I often get asked by newly-minted PhDs trying to get their first data job:

> How can I prepare for dataset-based interviews? Do you have any examples of
> datasets to practice with?

I never had a good answer. I would tell them about how the interviews worked,
but I wished I had something to share that they could get their hands on.

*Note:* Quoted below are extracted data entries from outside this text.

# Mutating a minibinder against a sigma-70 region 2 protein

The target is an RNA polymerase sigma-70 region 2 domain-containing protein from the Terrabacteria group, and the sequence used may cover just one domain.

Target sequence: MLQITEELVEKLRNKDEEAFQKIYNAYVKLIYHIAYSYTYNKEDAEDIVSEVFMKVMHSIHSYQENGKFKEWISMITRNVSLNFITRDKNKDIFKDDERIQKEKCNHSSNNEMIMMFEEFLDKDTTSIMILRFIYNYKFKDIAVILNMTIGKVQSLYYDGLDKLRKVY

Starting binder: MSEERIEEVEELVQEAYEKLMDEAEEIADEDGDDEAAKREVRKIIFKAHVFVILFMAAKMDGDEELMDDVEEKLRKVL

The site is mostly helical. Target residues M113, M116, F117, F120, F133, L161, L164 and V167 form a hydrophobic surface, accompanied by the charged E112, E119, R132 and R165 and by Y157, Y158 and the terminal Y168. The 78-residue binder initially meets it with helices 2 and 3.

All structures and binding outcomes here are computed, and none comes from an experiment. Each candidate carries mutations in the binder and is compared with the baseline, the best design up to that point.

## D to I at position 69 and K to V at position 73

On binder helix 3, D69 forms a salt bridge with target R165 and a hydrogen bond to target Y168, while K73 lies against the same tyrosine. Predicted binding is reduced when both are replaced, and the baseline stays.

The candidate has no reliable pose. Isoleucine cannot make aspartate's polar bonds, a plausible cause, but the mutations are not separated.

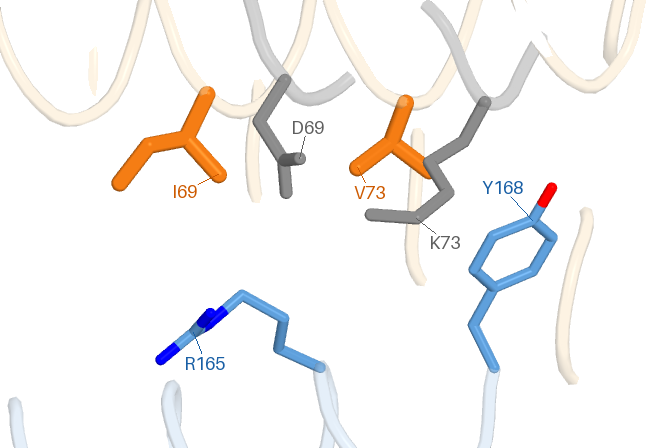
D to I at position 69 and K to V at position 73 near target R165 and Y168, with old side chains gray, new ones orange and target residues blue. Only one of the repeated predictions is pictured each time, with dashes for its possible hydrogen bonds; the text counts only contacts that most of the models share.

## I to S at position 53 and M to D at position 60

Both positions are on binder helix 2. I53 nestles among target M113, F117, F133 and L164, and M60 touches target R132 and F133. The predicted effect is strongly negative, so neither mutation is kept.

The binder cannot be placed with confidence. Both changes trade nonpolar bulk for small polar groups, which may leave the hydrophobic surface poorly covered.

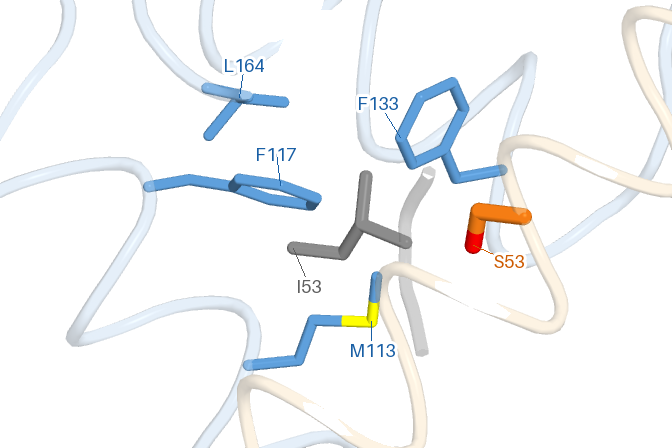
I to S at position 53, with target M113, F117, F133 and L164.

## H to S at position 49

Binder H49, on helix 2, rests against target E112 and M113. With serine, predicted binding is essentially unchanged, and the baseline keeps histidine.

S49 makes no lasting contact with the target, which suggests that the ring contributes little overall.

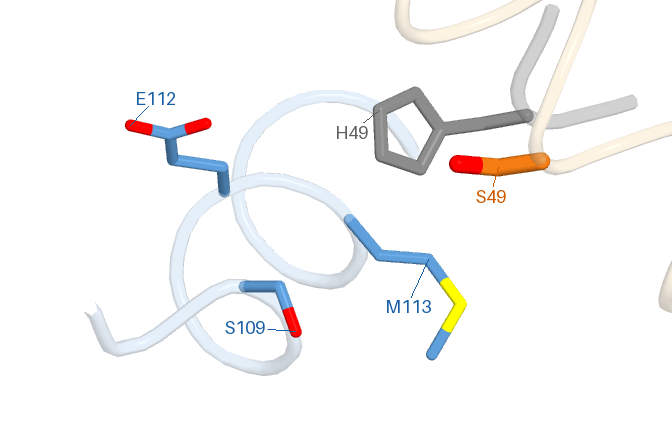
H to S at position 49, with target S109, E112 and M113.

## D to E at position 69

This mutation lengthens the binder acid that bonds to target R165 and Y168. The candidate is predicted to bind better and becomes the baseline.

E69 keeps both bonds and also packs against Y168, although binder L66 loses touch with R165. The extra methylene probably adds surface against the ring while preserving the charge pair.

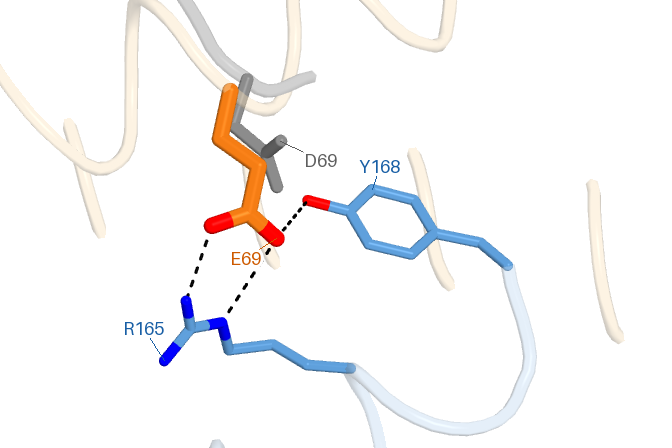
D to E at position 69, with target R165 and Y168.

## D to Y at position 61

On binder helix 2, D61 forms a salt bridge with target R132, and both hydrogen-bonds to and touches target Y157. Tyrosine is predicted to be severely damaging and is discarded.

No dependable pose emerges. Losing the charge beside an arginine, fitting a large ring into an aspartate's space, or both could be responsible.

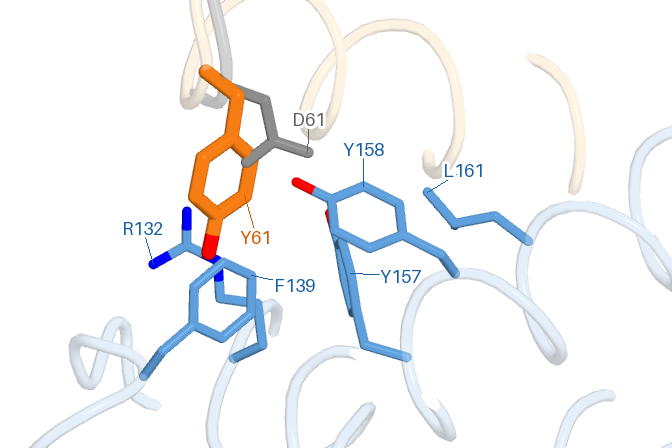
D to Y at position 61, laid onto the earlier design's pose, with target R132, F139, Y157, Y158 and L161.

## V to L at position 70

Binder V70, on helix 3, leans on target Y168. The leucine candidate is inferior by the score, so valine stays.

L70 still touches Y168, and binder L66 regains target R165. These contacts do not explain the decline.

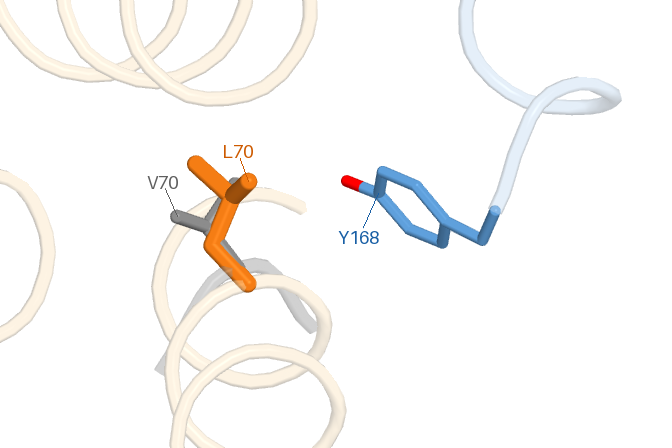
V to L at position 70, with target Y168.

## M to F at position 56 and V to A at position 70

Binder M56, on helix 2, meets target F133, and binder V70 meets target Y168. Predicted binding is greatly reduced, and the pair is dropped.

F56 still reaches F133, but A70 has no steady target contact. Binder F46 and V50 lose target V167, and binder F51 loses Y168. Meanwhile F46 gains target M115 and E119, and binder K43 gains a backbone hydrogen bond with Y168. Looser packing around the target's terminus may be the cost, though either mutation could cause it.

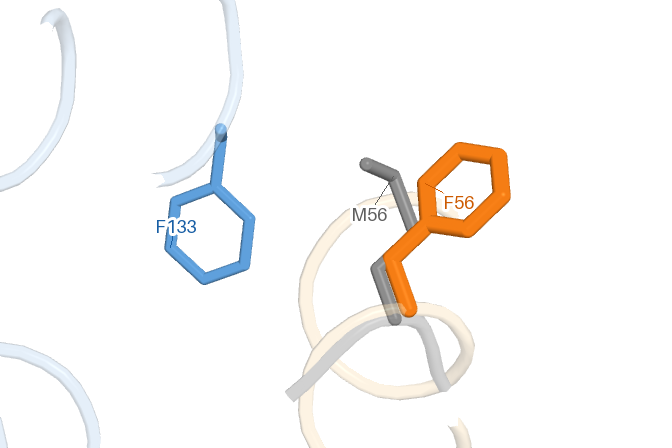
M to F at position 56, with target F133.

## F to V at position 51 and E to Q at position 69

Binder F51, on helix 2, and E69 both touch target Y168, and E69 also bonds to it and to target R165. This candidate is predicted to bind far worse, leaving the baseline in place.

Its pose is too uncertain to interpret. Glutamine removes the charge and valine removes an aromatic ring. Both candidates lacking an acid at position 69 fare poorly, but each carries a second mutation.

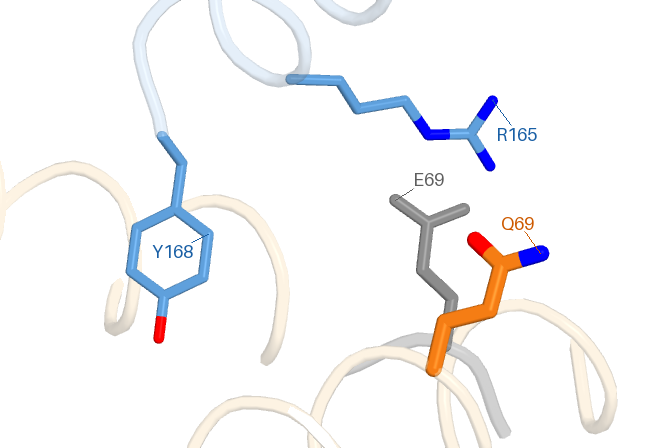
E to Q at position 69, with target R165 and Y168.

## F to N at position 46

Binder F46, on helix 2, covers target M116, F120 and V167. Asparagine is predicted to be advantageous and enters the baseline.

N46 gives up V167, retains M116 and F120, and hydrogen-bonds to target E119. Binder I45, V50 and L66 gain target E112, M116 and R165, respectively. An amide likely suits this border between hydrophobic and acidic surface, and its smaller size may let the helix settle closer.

As of today, that's changing. In this post I put together a series of practice
questions like the kind you might see (or be expected to come up with) in a
hands-on data interview using the [curated and hosted dataset of California
Traffic accidents][switrs_dataset]. The dataset is available for download from
both [Kaggle][kaggle] and [Zenodo][zenodo], and I even have an [example
notebook][example_notebook] demonstrating how to work with the data entirely
online within Kaggle.

[switrs_dataset]: /blog/switrs-sqlite-hosted-dataset/
[kaggle]: https://www.kaggle.com/alexgude/california-traffic-collision-data-from-switrs
[zenodo]: https://zenodo.org/record/4284843
[example_notebook]: https://www.kaggle.com/alexgude/starter-california-traffic-collisions-from-switrs

## Interview Format

As I mentioned in [my post about my most recent interview
experience][last_post], data science and machine learning interviews have
become more practical, covering tasks that show up in the day-to-day work of a
data scientist instead of hard but irrelevant problems. One common interview
type involves working with a dataset, answering some simple questions about
it, and then building some simple features.

[last_post]: /blog/interviewing-for-data-science-positions-in-2020/

Generally these interviews use Python and [Pandas][pandas] or pure SQL.
Sometimes the interviewer has a set of questions for you to answer and
sometimes they want you to come up with your own.

[pandas]: https://en.wikipedia.org/wiki/Pandas_(software)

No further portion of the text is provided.